Le respect! S’il y en avait sur cette terre un peu plus, beaucoup de guerres ne verraient jamais le jour. Pourquoi les conflits surgissent-ils entre nous deux? Principalement pour une chose: toi ou moi, ou les deux, nous n’avons pas reconnu l’autre tel qu’il se présentait.
Qui es-tu, toi qui te tiens devant moi? Un homme, une femme… Un être vivant… Une tête, un coeur, un corps… Un être de chair et d’esprit… Quelqu’un qui a des sentiments, qui vit des émotions… Tu es là avec ta souffrance, tes souffrances. Tu es là devant moi avec toute ta liberté. Et qui dit liberté, dit aussi droit de prendre la parole, droit d’avoir une opinion, droit d’être reconnu comme tu es… Tu es là devant moi, avec tes expériences de vie personnelle, ton histoire à toi. Mais tu ne serais rien, rien que ta soif, rien que ta pauvreté, que je devrais m’incliner devant toi comme je rends hommage aux hommes et aux femmes de grande envergure.

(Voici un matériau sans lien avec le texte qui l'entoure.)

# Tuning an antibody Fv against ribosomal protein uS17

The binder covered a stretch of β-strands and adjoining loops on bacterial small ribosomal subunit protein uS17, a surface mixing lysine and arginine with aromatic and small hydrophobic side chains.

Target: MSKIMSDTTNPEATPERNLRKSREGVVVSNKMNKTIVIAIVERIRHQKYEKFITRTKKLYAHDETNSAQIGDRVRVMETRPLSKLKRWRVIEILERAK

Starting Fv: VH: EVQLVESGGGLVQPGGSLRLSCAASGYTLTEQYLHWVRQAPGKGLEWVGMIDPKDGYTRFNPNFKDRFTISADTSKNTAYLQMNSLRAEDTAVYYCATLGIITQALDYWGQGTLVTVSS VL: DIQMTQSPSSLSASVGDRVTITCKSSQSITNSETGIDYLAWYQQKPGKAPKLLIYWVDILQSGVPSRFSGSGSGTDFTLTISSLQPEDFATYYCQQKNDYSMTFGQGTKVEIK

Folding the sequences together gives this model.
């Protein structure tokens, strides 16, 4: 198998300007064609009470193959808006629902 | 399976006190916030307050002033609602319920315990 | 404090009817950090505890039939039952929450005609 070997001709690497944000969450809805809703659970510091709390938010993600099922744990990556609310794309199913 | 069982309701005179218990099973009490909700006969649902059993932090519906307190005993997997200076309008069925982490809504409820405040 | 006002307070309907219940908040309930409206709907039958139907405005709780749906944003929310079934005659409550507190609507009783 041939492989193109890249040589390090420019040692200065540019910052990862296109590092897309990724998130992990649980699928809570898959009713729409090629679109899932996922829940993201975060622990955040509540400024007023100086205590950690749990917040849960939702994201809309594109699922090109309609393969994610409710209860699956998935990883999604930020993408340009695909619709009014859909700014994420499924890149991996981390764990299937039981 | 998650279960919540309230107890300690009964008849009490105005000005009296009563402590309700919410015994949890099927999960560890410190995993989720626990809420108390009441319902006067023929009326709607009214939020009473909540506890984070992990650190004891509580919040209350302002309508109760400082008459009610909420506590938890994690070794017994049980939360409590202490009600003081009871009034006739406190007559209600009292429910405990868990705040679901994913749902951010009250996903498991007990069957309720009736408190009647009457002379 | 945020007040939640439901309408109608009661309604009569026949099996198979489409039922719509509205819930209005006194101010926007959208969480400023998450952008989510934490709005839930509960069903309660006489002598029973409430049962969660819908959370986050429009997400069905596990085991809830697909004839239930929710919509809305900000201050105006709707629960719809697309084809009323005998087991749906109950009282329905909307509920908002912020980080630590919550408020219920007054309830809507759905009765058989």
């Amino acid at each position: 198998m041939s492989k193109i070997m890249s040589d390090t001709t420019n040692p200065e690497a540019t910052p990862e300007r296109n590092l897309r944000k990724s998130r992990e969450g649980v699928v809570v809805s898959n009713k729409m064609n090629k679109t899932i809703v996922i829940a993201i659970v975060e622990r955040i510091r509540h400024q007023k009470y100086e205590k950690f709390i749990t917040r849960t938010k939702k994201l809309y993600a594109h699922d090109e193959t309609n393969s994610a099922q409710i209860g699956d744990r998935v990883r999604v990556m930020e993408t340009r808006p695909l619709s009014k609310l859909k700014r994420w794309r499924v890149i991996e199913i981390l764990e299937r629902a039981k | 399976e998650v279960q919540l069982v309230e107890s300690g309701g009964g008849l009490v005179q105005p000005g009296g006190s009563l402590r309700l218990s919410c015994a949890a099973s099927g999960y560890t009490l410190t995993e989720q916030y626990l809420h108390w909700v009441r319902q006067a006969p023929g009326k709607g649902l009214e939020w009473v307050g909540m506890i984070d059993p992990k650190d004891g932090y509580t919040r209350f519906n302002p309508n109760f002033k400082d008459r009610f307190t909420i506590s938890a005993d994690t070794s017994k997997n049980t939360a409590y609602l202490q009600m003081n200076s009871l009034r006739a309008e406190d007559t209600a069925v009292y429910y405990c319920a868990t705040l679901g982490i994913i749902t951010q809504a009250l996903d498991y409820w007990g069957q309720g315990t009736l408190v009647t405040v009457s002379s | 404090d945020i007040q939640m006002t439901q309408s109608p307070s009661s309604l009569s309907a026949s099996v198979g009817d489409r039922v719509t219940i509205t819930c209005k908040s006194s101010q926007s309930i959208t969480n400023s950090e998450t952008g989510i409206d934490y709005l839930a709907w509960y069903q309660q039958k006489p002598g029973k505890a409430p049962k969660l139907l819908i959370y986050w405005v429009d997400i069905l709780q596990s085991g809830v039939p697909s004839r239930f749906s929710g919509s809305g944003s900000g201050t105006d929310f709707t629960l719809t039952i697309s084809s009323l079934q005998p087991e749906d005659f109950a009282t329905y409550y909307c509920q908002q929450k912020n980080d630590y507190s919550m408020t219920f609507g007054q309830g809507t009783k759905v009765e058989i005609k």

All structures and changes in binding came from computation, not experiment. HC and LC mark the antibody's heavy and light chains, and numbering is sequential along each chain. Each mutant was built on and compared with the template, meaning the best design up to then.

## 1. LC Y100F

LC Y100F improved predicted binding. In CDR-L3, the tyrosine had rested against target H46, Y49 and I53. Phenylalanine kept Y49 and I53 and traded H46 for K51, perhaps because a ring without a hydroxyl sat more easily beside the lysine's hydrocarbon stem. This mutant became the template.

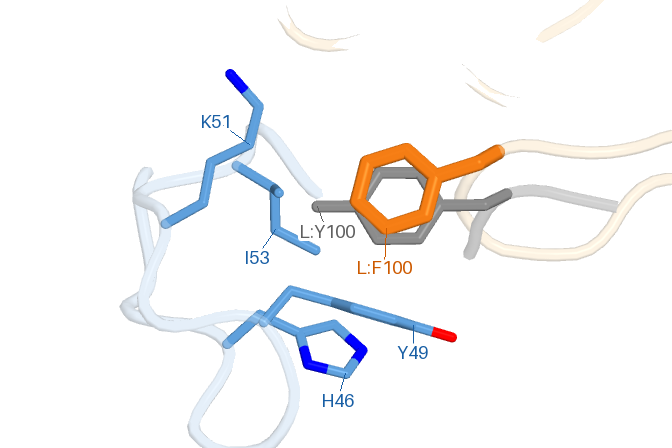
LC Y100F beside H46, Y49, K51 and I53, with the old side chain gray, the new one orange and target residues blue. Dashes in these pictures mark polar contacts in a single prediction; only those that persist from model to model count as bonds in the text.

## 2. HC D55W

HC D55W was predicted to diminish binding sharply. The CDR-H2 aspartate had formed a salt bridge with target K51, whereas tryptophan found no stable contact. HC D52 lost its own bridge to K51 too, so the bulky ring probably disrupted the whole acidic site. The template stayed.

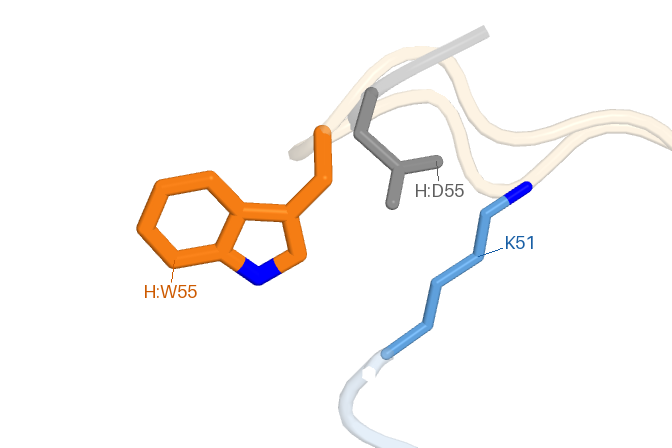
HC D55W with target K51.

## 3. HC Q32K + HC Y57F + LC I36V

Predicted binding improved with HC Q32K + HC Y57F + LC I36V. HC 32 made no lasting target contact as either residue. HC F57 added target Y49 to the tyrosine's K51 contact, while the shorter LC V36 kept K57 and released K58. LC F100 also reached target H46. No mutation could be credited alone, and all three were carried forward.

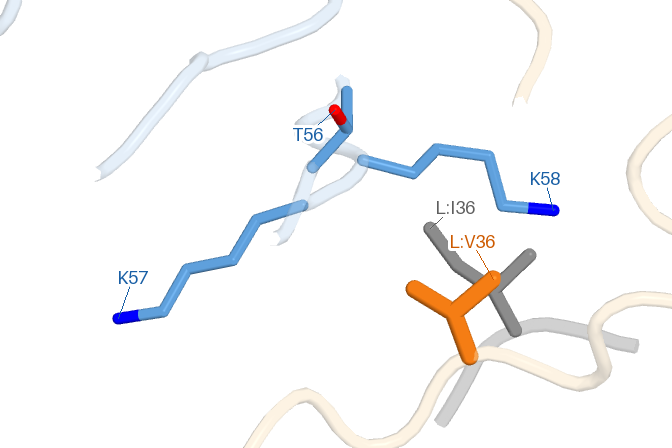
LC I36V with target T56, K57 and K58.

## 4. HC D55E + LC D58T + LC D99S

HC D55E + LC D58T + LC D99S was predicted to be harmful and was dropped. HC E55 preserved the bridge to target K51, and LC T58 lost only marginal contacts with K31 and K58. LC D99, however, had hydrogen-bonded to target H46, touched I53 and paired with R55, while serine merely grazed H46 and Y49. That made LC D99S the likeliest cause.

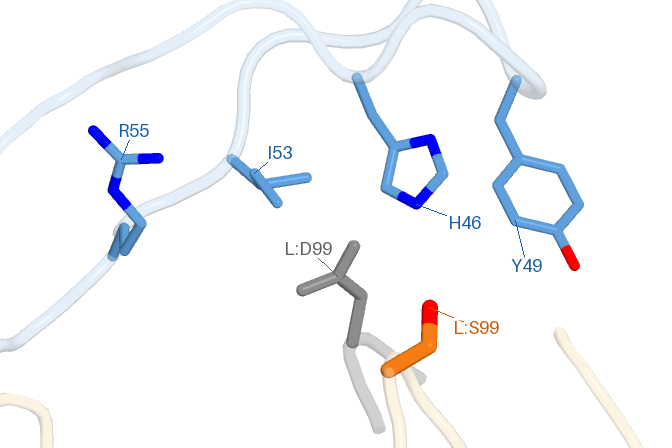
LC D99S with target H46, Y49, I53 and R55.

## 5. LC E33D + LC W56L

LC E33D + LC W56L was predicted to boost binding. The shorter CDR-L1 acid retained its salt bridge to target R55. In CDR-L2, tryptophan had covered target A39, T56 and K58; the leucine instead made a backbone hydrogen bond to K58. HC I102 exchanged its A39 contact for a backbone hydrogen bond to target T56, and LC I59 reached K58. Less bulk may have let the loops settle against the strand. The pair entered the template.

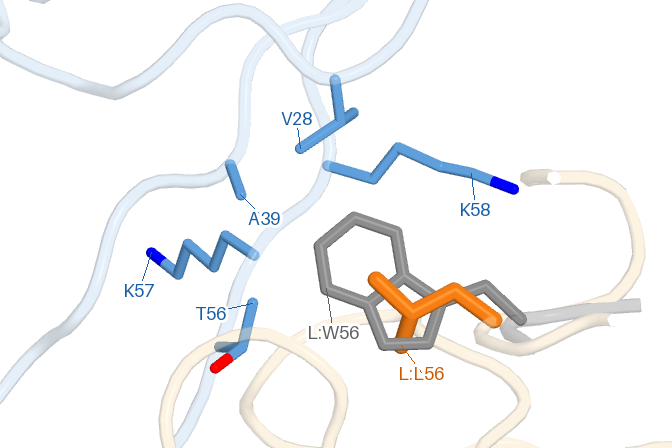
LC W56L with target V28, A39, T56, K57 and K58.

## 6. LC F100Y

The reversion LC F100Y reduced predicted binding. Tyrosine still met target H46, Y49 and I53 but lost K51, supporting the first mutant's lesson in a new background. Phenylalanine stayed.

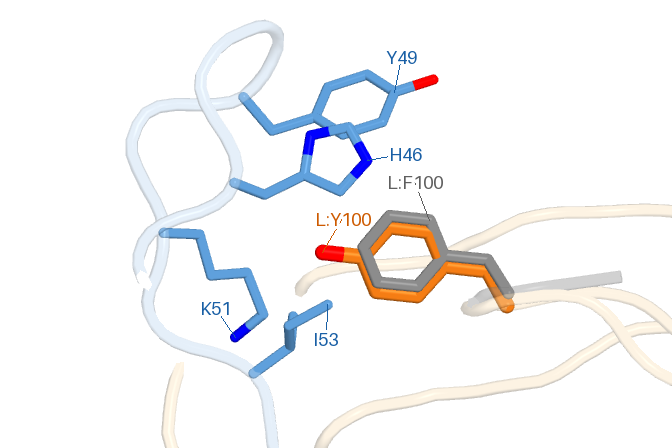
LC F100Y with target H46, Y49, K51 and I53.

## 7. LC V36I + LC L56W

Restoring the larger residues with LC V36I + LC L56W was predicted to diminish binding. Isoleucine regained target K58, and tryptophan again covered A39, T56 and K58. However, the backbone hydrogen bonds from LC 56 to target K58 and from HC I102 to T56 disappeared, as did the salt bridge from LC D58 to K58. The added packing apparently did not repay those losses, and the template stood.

Tu peux autant que moi, autant que les autres, fouler le sol de la planète. Tu viens de quelque part et tu as droit de te trouver quelque part; tu as droit à une patrie. Il est normal _ au sens que c’est une norme _que tu aies un travail qui te permette d’apporter ta contribution à l’édification du monde. Tu as droit de rassasier ta faim et de dormir décemment. Tu as droit à la gratuité de l’amour et du bonheur. «Je serais incapable de m’intéresser aux Droits de l’homme, affirme Guy Aurenche, si je n’éprouvais pas, au plus profond de moi, et d’abord, la certitude que chacun de nous est tendu vers la beauté, la sagesse, le bonheur. Que nous n’y parvenions pas toujours n’enlève rien à notre désir.» (Guy AURENCHE, La dymanique des Droits de l’homme, Paris, Desclée de Brouwer, 1998, p. 19) Ce peut paraître paradoxal, mais tu as droit à la gratuité, qu’on s’adresse à toi au-delà de tes valeurs. Pour rien, seulement parce que c’est toi…

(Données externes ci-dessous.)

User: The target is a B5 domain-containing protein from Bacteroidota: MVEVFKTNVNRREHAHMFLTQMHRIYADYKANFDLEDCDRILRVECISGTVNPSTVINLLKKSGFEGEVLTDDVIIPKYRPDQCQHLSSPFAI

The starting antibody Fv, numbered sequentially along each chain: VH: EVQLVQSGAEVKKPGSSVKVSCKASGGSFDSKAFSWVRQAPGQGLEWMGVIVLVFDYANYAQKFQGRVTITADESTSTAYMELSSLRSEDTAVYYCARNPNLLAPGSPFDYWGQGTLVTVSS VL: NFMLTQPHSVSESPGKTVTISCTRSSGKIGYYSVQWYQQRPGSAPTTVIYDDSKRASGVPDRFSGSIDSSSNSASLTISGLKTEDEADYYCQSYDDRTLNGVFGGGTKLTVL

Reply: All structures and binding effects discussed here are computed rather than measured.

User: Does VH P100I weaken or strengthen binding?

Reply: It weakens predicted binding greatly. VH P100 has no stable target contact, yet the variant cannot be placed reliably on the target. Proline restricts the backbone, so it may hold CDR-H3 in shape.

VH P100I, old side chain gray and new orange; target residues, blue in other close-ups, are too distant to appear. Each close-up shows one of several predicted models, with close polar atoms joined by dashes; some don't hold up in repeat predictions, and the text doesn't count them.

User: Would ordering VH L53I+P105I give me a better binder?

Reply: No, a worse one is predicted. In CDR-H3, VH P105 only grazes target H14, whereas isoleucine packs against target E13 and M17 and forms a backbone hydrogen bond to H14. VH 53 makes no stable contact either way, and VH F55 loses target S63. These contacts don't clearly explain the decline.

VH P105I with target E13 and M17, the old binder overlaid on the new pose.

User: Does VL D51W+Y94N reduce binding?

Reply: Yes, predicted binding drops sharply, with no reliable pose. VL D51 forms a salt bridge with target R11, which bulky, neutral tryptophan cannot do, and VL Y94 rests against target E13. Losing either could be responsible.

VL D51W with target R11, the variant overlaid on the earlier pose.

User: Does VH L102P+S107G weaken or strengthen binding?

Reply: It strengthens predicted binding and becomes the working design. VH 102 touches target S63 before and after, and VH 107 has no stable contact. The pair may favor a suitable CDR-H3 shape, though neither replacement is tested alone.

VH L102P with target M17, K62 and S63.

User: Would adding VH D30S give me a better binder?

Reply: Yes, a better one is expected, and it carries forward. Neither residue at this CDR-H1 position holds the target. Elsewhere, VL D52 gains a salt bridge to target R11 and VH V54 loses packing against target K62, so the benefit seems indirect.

Qui suis-je pour te refuser d’être ce que tu es? Qui suis-je pour m’installer au-dessus de toi en maître et en puissant, en considérant que tu ne mérites pas d’attention? Quand je te croise, il n’est pas nécessaire que nous devenions des amis, mais je ne peux t’interdire d’emprunter le trottoir où je marche. Je ne peux ni croire ni dire ni même penser que tu n’es pas un être humain.
La politesse que j’ai pour toi dessine la chorégraphie du respect que je dois te porter. Souvent, nous levons le nez sur les règles de politesse. Nous les trouvons affectées. Elles favoriseraient les rapports artificiels. Nous les accusons de nourrir l’hypocrisie. Il peut y avoir du vrai dans de telles affirmations. Mais, fondamentalement, la politesse nous permet de nous respecter l’un et l’autre. Elle veut nous faire reconnaître la grandeur des relations humaines et créer entre nous des échanges de qualité. La présence de l’autre nous est toujours offerte comme un don, l’occasion d’accéder à un mystère qui révèle le nôtre, un temps de partage de nos richesses respectives.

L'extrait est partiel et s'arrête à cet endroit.